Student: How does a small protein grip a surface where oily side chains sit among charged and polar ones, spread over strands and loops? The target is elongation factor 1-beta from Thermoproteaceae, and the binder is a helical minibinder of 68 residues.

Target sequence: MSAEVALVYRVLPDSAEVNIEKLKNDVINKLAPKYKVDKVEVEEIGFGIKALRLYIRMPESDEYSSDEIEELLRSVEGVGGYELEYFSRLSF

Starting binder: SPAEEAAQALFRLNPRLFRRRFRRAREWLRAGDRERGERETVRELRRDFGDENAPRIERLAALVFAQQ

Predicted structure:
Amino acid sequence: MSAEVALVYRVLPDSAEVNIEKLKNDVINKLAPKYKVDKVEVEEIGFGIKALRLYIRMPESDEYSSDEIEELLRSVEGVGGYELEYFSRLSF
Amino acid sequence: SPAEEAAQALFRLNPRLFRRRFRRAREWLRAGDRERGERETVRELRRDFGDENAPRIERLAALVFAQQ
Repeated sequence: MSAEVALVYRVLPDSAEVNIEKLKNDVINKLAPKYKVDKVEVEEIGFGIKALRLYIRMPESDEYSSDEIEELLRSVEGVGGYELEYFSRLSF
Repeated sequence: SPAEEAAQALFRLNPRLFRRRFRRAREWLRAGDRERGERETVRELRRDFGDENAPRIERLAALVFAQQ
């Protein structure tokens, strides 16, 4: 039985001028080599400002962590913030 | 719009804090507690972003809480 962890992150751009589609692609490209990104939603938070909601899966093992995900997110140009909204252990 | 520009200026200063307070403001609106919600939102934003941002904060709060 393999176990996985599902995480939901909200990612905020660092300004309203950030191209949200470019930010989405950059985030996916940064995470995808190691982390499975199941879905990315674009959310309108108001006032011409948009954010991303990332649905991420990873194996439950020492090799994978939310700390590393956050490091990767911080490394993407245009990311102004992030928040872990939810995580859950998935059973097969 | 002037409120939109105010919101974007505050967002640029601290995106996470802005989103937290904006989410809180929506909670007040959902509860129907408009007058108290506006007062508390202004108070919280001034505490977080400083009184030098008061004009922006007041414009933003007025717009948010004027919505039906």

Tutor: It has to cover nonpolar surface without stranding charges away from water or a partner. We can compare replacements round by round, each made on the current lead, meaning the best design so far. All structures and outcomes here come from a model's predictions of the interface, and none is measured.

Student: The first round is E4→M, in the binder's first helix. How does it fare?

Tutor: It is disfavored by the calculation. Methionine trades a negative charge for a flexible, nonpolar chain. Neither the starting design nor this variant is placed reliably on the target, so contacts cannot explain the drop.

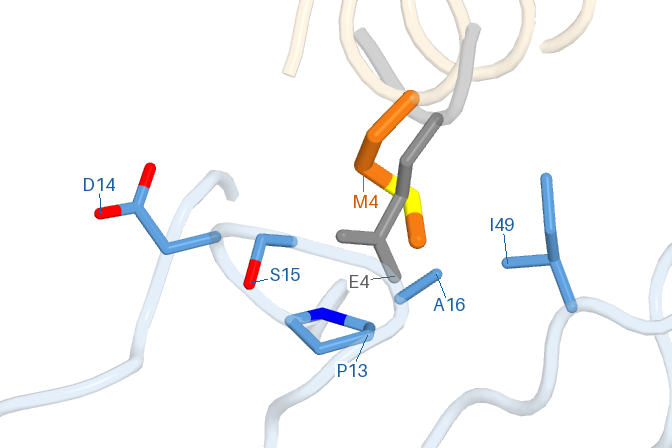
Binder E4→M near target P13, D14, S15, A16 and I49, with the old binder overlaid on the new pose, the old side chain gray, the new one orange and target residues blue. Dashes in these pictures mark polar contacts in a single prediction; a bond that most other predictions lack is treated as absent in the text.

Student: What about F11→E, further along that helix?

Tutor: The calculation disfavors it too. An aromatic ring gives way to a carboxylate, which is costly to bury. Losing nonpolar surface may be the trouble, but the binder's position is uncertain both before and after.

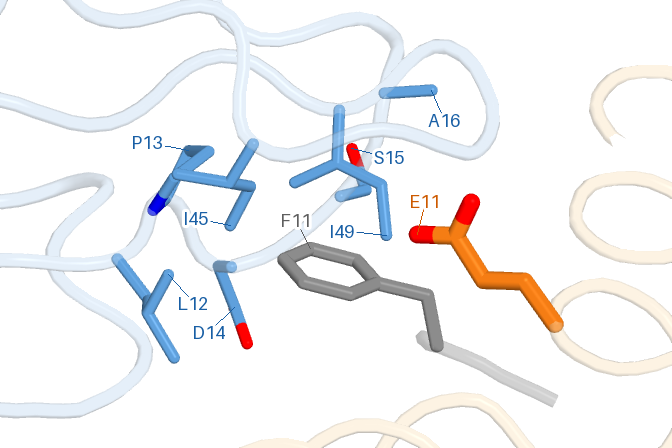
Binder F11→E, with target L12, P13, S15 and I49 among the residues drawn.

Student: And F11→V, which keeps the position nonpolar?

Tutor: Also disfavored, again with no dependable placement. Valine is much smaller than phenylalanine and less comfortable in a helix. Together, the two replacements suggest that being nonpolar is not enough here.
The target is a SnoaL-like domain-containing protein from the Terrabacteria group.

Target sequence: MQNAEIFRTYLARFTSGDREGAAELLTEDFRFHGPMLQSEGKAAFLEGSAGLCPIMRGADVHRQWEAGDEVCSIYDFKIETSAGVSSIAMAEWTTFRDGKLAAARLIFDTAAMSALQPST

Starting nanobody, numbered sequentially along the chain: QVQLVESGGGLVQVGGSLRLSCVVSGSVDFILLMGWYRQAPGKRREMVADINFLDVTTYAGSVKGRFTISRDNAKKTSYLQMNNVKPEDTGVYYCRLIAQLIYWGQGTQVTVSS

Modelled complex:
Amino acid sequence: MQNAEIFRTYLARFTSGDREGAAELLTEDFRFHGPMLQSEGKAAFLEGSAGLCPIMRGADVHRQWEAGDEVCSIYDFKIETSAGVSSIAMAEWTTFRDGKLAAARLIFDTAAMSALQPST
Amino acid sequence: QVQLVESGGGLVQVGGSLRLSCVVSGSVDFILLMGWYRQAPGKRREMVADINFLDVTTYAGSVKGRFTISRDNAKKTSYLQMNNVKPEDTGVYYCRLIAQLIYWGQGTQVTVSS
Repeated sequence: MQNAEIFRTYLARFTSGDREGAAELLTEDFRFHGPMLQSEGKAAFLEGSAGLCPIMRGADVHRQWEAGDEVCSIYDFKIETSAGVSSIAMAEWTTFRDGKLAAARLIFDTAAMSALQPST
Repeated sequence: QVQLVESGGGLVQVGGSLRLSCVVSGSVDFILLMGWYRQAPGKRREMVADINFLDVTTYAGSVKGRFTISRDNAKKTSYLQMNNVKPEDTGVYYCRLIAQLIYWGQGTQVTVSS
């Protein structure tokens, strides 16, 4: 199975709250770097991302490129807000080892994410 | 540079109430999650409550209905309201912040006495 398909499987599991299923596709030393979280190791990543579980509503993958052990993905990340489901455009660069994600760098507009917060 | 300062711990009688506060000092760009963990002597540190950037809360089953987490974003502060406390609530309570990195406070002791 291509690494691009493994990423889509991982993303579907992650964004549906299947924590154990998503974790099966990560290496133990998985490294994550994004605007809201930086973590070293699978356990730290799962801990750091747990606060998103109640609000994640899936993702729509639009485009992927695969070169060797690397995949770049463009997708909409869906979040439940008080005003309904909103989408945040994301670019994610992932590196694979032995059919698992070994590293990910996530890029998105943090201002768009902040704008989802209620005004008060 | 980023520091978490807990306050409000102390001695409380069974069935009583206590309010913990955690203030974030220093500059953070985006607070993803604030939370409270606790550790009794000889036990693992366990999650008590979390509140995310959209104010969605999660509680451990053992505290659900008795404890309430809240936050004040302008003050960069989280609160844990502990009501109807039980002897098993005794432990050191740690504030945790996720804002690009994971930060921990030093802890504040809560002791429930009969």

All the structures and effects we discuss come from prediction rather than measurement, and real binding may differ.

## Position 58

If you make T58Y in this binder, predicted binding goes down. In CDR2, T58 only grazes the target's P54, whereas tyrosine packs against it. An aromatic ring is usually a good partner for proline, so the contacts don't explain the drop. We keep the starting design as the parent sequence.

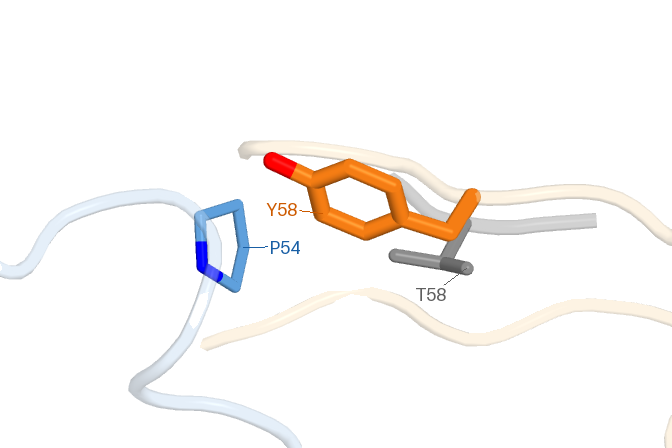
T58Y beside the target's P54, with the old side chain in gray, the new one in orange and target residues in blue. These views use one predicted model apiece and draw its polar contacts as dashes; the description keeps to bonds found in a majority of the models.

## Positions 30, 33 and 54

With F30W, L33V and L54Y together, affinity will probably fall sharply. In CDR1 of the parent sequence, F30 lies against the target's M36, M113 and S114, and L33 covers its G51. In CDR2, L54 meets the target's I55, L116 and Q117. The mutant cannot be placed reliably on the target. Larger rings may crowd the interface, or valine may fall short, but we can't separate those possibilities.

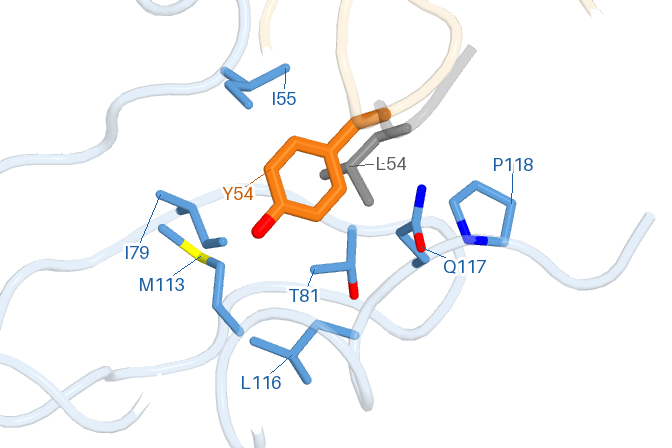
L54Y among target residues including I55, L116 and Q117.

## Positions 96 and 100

Activity
In the copy, include every record exactly and no pictures.

Exercise output
Student: How does a small protein grip a surface where oily side chains sit among charged and polar ones, spread over strands and loops? The target is elongation factor 1-beta from Thermoproteaceae, and the binder is a helical minibinder of 68 residues.

Target sequence: MSAEVALVYRVLPDSAEVNIEKLKNDVINKLAPKYKVDKVEVEEIGFGIKALRLYIRMPESDEYSSDEIEELLRSVEGVGGYELEYFSRLSF

Starting binder: SPAEEAAQALFRLNPRLFRRRFRRAREWLRAGDRERGERETVRELRRDFGDENAPRIERLAALVFAQQ

Predicted structure:
Amino acid sequence: MSAEVALVYRVLPDSAEVNIEKLKNDVINKLAPKYKVDKVEVEEIGFGIKALRLYIRMPESDEYSSDEIEELLRSVEGVGGYELEYFSRLSF
Amino acid sequence: SPAEEAAQALFRLNPRLFRRRFRRAREWLRAGDRERGERETVRELRRDFGDENAPRIERLAALVFAQQ
Repeated sequence: MSAEVALVYRVLPDSAEVNIEKLKNDVINKLAPKYKVDKVEVEEIGFGIKALRLYIRMPESDEYSSDEIEELLRSVEGVGGYELEYFSRLSF
Repeated sequence: SPAEEAAQALFRLNPRLFRRRFRRAREWLRAGDRERGERETVRELRRDFGDENAPRIERLAALVFAQQ
């Protein structure tokens, strides 16, 4: 039985001028080599400002962590913030 | 719009804090507690972003809480 962890992150751009589609692609490209990104939603938070909601899966093992995900997110140009909204252990 | 520009200026200063307070403001609106919600939102934003941002904060709060 393999176990996985599902995480939901909200990612905020660092300004309203950030191209949200470019930010989405950059985030996916940064995470995808190691982390499975199941879905990315674009959310309108108001006032011409948009954010991303990332649905991420990873194996439950020492090799994978939310700390590393956050490091990767911080490394993407245009990311102004992030928040872990939810995580859950998935059973097969 | 002037409120939109105010919101974007505050967002640029601290995106996470802005989103937290904006989410809180929506909670007040959902509860129907408009007058108290506006007062508390202004108070919280001034505490977080400083009184030098008061004009922006007041414009933003007025717009948010004027919505039906």

Tutor: It has to cover nonpolar surface without stranding charges away from water or a partner. We can compare replacements round by round, each made on the current lead, meaning the best design so far. All structures and outcomes here come from a model's predictions of the interface, and none is measured.

Student: The first round is E4→M, in the binder's first helix. How does it fare?

Tutor: It is disfavored by the calculation. Methionine trades a negative charge for a flexible, nonpolar chain. Neither the starting design nor this variant is placed reliably on the target, so contacts cannot explain the drop.

Binder E4→M near target P13, D14, S15, A16 and I49, with the old binder overlaid on the new pose, the old side chain gray, the new one orange and target residues blue. Dashes in these pictures mark polar contacts in a single prediction; a bond that most other predictions lack is treated as absent in the text.

Student: What about F11→E, further along that helix?

Tutor: The calculation disfavors it too. An aromatic ring gives way to a carboxylate, which is costly to bury. Losing nonpolar surface may be the trouble, but the binder's position is uncertain both before and after.

Binder F11→E, with target L12, P13, S15 and I49 among the residues drawn.

Student: And F11→V, which keeps the position nonpolar?

Tutor: Also disfavored, again with no dependable placement. Valine is much smaller than phenylalanine and less comfortable in a helix. Together, the two replacements suggest that being nonpolar is not enough here.
The target is a SnoaL-like domain-containing protein from the Terrabacteria group.

Target sequence: MQNAEIFRTYLARFTSGDREGAAELLTEDFRFHGPMLQSEGKAAFLEGSAGLCPIMRGADVHRQWEAGDEVCSIYDFKIETSAGVSSIAMAEWTTFRDGKLAAARLIFDTAAMSALQPST

Starting nanobody, numbered sequentially along the chain: QVQLVESGGGLVQVGGSLRLSCVVSGSVDFILLMGWYRQAPGKRREMVADINFLDVTTYAGSVKGRFTISRDNAKKTSYLQMNNVKPEDTGVYYCRLIAQLIYWGQGTQVTVSS

Modelled complex:
Amino acid sequence: MQNAEIFRTYLARFTSGDREGAAELLTEDFRFHGPMLQSEGKAAFLEGSAGLCPIMRGADVHRQWEAGDEVCSIYDFKIETSAGVSSIAMAEWTTFRDGKLAAARLIFDTAAMSALQPST
Amino acid sequence: QVQLVESGGGLVQVGGSLRLSCVVSGSVDFILLMGWYRQAPGKRREMVADINFLDVTTYAGSVKGRFTISRDNAKKTSYLQMNNVKPEDTGVYYCRLIAQLIYWGQGTQVTVSS
Repeated sequence: MQNAEIFRTYLARFTSGDREGAAELLTEDFRFHGPMLQSEGKAAFLEGSAGLCPIMRGADVHRQWEAGDEVCSIYDFKIETSAGVSSIAMAEWTTFRDGKLAAARLIFDTAAMSALQPST
Repeated sequence: QVQLVESGGGLVQVGGSLRLSCVVSGSVDFILLMGWYRQAPGKRREMVADINFLDVTTYAGSVKGRFTISRDNAKKTSYLQMNNVKPEDTGVYYCRLIAQLIYWGQGTQVTVSS
């Protein structure tokens, strides 16, 4: 199975709250770097991302490129807000080892994410 | 540079109430999650409550209905309201912040006495 398909499987599991299923596709030393979280190791990543579980509503993958052990993905990340489901455009660069994600760098507009917060 | 300062711990009688506060000092760009963990002597540190950037809360089953987490974003502060406390609530309570990195406070002791 291509690494691009493994990423889509991982993303579907992650964004549906299947924590154990998503974790099966990560290496133990998985490294994550994004605007809201930086973590070293699978356990730290799962801990750091747990606060998103109640609000994640899936993702729509639009485009992927695969070169060797690397995949770049463009997708909409869906979040439940008080005003309904909103989408945040994301670019994610992932590196694979032995059919698992070994590293990910996530890029998105943090201002768009902040704008989802209620005004008060 | 980023520091978490807990306050409000102390001695409380069974069935009583206590309010913990955690203030974030220093500059953070985006607070993803604030939370409270606790550790009794000889036990693992366990999650008590979390509140995310959209104010969605999660509680451990053992505290659900008795404890309430809240936050004040302008003050960069989280609160844990502990009501109807039980002897098993005794432990050191740690504030945790996720804002690009994971930060921990030093802890504040809560002791429930009969």

All the structures and effects we discuss come from prediction rather than measurement, and real binding may differ.

## Position 58

If you make T58Y in this binder, predicted binding goes down. In CDR2, T58 only grazes the target's P54, whereas tyrosine packs against it. An aromatic ring is usually a good partner for proline, so the contacts don't explain the drop. We keep the starting design as the parent sequence.

T58Y beside the target's P54, with the old side chain in gray, the new one in orange and target residues in blue. These views use one predicted model apiece and draw its polar contacts as dashes; the description keeps to bonds found in a majority of the models.

## Positions 30, 33 and 54

With F30W, L33V and L54Y together, affinity will probably fall sharply. In CDR1 of the parent sequence, F30 lies against the target's M36, M113 and S114, and L33 covers its G51. In CDR2, L54 meets the target's I55, L116 and Q117. The mutant cannot be placed reliably on the target. Larger rings may crowd the interface, or valine may fall short, but we can't separate those possibilities.

L54Y among target residues including I55, L116 and Q117.

## Positions 96 and 100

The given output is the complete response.